Certainly a pseudo-Victorian horror show, of which this is a good example, appeals to people, however, and if it does, there are reasons. These lie in superstition, a belief in spirits, particularly malevolent ones, and perhaps a sense that such things flourished more at the time of Edgar Allen Poe or that people were more in touch with them then. This was an era when more children died young than now and people were more pious and folk myth and irrationality found more fertile ground. Kipps himself has a four-year-old (Misha Handley) whom he must raise with a nanny because his young wife died in childbirth. It's not like we today have no awareness of evil: it's in today's news. But a certain audience likes the old trappings, that's for sure.

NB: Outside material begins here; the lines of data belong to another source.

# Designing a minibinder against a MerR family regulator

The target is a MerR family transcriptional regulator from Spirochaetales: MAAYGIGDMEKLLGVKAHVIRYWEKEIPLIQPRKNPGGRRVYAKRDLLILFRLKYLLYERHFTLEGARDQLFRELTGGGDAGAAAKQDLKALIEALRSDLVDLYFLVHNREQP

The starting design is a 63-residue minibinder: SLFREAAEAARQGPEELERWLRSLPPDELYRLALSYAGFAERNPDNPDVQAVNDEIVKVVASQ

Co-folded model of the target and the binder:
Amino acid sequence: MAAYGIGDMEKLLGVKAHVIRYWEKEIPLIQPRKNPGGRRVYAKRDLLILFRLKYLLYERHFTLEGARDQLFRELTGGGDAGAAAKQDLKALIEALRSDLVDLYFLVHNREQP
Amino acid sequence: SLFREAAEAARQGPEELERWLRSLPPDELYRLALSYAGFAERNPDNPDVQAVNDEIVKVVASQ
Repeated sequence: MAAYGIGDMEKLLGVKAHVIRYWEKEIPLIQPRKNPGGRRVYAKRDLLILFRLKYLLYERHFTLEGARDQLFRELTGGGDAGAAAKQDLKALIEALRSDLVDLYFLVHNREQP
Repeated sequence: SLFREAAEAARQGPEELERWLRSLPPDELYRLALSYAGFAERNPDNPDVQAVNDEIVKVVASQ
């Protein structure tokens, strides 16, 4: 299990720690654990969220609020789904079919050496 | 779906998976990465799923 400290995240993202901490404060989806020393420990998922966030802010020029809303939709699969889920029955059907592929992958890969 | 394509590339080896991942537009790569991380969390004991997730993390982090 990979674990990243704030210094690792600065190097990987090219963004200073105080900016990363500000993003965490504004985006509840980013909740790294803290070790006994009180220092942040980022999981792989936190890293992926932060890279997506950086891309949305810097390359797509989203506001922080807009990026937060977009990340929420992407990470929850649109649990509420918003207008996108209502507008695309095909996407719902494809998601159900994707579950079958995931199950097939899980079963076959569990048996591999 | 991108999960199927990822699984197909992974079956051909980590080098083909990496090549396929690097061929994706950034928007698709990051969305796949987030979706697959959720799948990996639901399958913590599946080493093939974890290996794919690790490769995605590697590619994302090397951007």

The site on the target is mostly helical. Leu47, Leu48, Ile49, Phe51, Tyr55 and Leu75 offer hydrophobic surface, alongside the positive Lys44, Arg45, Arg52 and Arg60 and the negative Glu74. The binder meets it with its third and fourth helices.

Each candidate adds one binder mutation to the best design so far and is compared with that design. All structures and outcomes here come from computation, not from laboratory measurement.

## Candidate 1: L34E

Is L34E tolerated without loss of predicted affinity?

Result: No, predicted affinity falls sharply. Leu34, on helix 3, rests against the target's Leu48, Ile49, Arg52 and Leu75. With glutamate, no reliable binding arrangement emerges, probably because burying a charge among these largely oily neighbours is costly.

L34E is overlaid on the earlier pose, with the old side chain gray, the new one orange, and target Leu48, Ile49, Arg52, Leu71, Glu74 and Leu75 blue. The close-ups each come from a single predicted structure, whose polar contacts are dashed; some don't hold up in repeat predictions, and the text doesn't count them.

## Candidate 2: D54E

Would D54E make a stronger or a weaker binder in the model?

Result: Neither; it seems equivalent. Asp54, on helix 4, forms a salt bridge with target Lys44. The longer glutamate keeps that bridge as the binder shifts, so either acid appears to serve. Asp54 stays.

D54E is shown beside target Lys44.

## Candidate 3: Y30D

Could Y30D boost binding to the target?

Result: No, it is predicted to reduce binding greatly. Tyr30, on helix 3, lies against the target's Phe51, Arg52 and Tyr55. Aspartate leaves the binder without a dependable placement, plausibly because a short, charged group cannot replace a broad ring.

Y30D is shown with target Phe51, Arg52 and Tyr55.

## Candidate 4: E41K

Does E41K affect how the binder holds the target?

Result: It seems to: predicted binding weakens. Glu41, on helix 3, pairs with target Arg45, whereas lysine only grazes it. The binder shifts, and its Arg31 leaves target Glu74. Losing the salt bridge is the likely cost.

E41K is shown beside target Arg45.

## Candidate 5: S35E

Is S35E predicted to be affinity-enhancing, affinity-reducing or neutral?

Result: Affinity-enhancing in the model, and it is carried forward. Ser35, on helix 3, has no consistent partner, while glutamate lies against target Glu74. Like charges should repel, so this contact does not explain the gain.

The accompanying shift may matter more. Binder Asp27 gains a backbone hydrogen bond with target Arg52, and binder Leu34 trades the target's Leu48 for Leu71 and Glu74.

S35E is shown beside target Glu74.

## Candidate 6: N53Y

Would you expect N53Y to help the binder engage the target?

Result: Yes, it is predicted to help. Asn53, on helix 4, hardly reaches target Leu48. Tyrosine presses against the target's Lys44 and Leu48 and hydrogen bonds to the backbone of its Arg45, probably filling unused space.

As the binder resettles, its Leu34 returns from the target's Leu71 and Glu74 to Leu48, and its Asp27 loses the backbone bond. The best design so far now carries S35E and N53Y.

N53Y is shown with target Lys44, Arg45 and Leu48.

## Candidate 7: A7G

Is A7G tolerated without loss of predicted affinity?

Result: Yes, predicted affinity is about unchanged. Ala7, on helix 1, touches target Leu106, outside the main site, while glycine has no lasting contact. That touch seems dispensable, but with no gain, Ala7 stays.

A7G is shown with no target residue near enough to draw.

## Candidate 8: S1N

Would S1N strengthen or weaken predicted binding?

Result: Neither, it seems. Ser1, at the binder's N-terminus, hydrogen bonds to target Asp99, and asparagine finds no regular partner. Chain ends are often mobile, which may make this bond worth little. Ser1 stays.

They provide a different world many audience members can sink into imaginatively and let their worse fears and fantasies fly freely.

In other words, a run-down Victorian mansion is a safe place to be scared, because we'll never live in one. David Foster Wallace showed in Infinite Jest that the scariest things are really microwaves and garbage disposals -- and the scariest place is inside our own heads.

We can't tell you how The Woman in Black ends, but it's one of those tricky ones that seems happy but then might be terribly, terribly sad. I wish they'd made up their mind. But for me the very real horror of this movie is that the young man has a really terrible assignment to do and he must stick with it because if he doesn't he'll lose his job. And of course that provides Kipps with the motivation to sit through his haunted house ordeal, when otherwise he might have taken the first train back to London.

Woman in Black opens stateside Feb. 3, in the UK, Feb. 10.